For fall, creative director Kim Bekker decided to keep things simple. “We really wanted to make a study of simplicity and look at straightforward archetypes,” she explained during a preview at Isabel Marant showroom in Paris.
Bekker began, logically enough, by listening to her instinct as well as to colleagues on the shop floor near and far. “When you look at the women’s collection, we’ve always had a variety of women who want to wear the clothes, so it seemed obvious that we should think globally about different types of guys, not just one kind of man,” she said.
What Bekker and her team came up with—a certain attitude toward dressing by way of the ’90s, styled here in the vein of Brad Pitt’s breakout role in Thelma Louise— took them back to the basics: the perfect white t-shirt, the right denims, a silhouette-defining chore jacket.
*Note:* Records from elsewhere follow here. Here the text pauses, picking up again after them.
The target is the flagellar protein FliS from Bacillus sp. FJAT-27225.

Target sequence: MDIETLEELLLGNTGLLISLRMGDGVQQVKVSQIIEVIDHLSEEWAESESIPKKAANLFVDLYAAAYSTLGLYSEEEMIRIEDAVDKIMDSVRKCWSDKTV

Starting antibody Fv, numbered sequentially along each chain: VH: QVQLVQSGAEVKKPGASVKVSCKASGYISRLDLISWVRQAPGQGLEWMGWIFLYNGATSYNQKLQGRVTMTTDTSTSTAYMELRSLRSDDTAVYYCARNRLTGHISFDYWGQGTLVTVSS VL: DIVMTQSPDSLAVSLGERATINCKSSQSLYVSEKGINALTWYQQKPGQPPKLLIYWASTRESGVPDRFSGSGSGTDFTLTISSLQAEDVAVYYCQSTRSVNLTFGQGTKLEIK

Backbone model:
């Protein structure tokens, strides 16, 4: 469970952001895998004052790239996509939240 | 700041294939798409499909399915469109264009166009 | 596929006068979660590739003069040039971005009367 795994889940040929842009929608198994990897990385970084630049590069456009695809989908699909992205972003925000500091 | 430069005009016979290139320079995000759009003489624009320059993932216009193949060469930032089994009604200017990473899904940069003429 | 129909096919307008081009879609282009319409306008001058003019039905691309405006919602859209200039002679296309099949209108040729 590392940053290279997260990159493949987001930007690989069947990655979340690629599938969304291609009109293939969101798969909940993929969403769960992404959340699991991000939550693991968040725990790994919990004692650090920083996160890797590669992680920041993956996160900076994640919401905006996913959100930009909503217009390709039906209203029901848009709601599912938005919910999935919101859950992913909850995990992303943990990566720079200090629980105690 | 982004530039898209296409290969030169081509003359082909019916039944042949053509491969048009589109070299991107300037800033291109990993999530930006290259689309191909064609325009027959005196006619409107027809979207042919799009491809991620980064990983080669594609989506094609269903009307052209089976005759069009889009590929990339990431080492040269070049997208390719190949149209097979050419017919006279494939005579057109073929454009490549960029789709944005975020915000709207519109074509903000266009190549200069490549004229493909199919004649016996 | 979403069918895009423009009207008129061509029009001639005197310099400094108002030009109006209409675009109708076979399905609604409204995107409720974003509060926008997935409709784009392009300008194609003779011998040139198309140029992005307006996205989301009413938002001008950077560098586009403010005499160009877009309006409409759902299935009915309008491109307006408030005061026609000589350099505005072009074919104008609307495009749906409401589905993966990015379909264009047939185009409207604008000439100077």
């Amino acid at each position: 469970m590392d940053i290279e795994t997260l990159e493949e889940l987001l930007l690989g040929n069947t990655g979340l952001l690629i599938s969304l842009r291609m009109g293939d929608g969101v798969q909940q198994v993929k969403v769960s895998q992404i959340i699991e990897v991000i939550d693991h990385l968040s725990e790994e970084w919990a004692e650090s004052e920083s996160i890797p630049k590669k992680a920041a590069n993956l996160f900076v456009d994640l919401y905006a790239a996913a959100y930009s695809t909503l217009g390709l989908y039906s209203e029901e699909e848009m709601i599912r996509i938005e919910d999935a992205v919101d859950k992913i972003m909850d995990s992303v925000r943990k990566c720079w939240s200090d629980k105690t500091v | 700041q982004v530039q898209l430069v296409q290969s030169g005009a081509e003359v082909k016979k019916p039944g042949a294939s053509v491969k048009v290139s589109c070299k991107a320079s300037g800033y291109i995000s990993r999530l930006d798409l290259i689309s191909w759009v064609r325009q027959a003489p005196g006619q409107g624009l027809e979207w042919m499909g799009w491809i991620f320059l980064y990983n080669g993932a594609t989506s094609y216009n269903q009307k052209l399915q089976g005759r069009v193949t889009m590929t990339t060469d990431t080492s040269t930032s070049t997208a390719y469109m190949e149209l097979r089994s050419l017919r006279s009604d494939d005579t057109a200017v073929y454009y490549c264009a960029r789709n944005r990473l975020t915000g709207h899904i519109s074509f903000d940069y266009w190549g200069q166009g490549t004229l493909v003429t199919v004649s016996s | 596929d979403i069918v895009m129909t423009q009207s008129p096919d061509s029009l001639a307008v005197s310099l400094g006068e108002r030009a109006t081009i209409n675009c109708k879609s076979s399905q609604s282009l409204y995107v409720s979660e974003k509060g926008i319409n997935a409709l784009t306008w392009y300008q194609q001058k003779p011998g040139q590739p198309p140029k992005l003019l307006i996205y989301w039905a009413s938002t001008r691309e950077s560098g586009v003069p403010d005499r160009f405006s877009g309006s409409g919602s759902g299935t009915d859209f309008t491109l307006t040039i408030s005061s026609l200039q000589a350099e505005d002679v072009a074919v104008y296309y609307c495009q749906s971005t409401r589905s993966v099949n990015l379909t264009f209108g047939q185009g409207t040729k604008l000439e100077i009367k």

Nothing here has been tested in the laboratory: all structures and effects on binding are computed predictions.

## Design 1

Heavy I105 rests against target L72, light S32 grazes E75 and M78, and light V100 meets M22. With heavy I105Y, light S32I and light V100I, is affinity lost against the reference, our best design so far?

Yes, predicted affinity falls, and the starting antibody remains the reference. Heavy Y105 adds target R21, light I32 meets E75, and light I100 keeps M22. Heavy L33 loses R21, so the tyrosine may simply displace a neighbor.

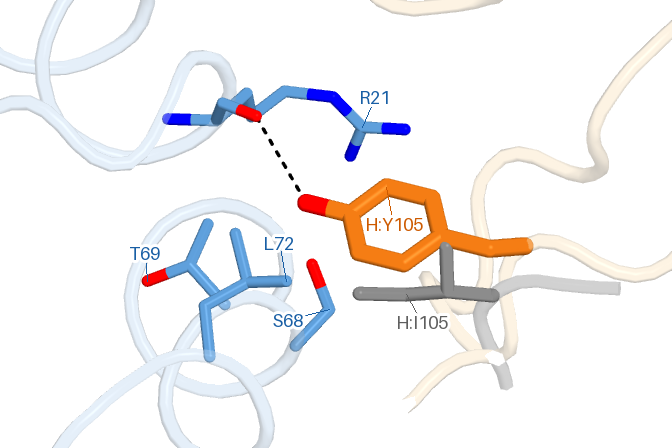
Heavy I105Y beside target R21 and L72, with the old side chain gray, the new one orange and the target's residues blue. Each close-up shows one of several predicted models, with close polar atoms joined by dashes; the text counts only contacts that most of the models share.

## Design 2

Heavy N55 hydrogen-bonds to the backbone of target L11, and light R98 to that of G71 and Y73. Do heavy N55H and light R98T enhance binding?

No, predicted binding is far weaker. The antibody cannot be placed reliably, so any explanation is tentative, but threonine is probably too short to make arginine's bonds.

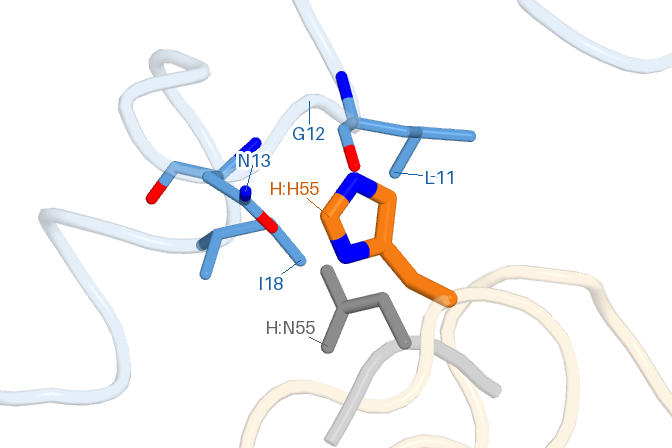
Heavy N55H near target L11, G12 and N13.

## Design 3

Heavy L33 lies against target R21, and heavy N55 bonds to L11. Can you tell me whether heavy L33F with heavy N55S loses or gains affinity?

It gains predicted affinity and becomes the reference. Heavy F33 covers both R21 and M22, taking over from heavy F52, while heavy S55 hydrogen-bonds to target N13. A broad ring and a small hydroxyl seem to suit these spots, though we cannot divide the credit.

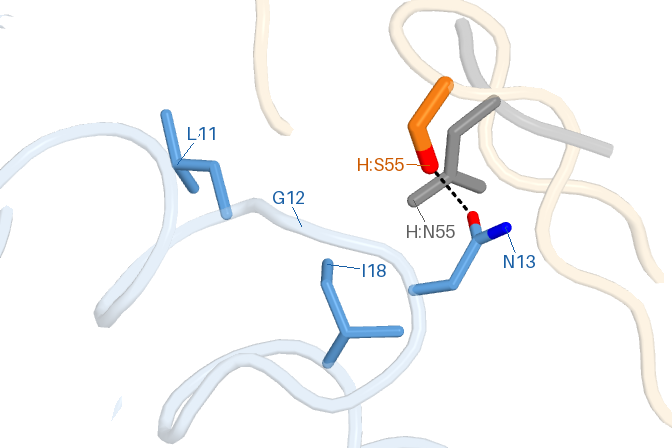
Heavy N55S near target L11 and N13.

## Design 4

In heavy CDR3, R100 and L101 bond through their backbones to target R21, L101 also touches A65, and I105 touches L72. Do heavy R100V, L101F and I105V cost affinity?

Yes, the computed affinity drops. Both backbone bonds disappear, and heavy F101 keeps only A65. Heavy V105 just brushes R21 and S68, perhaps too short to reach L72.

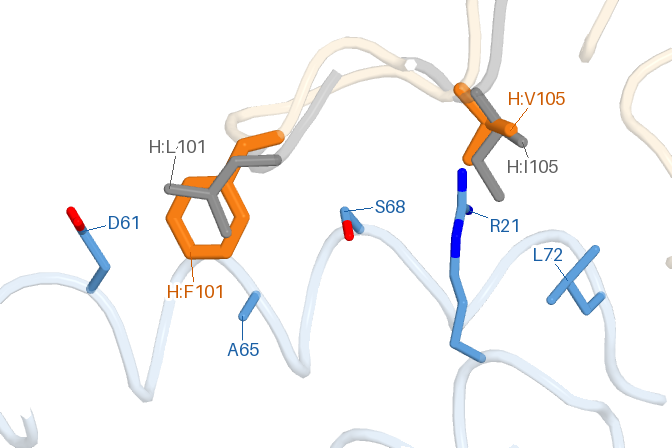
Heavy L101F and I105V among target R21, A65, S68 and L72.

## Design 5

The fall lineup neatly checked all of fall’s major trends, with an accent on desert hues: key pieces include a patched jacket with leather accents, plaids—a mahogany-hued hoodie, a color-blocked button-down, a jean jacket style in Japanese check—and a new cut of trousers, smartly tailored in cream or hickory stripe Oshkosh, that walks the line between formal and casual. Embroideries—a Marant signature—were minimal, cropping up in naive marigold stitching along the seams of medium-wash jeans, or more showily as a desert scene on the back of a midnight blue souvenir jacket emblazoned with “On the Road.”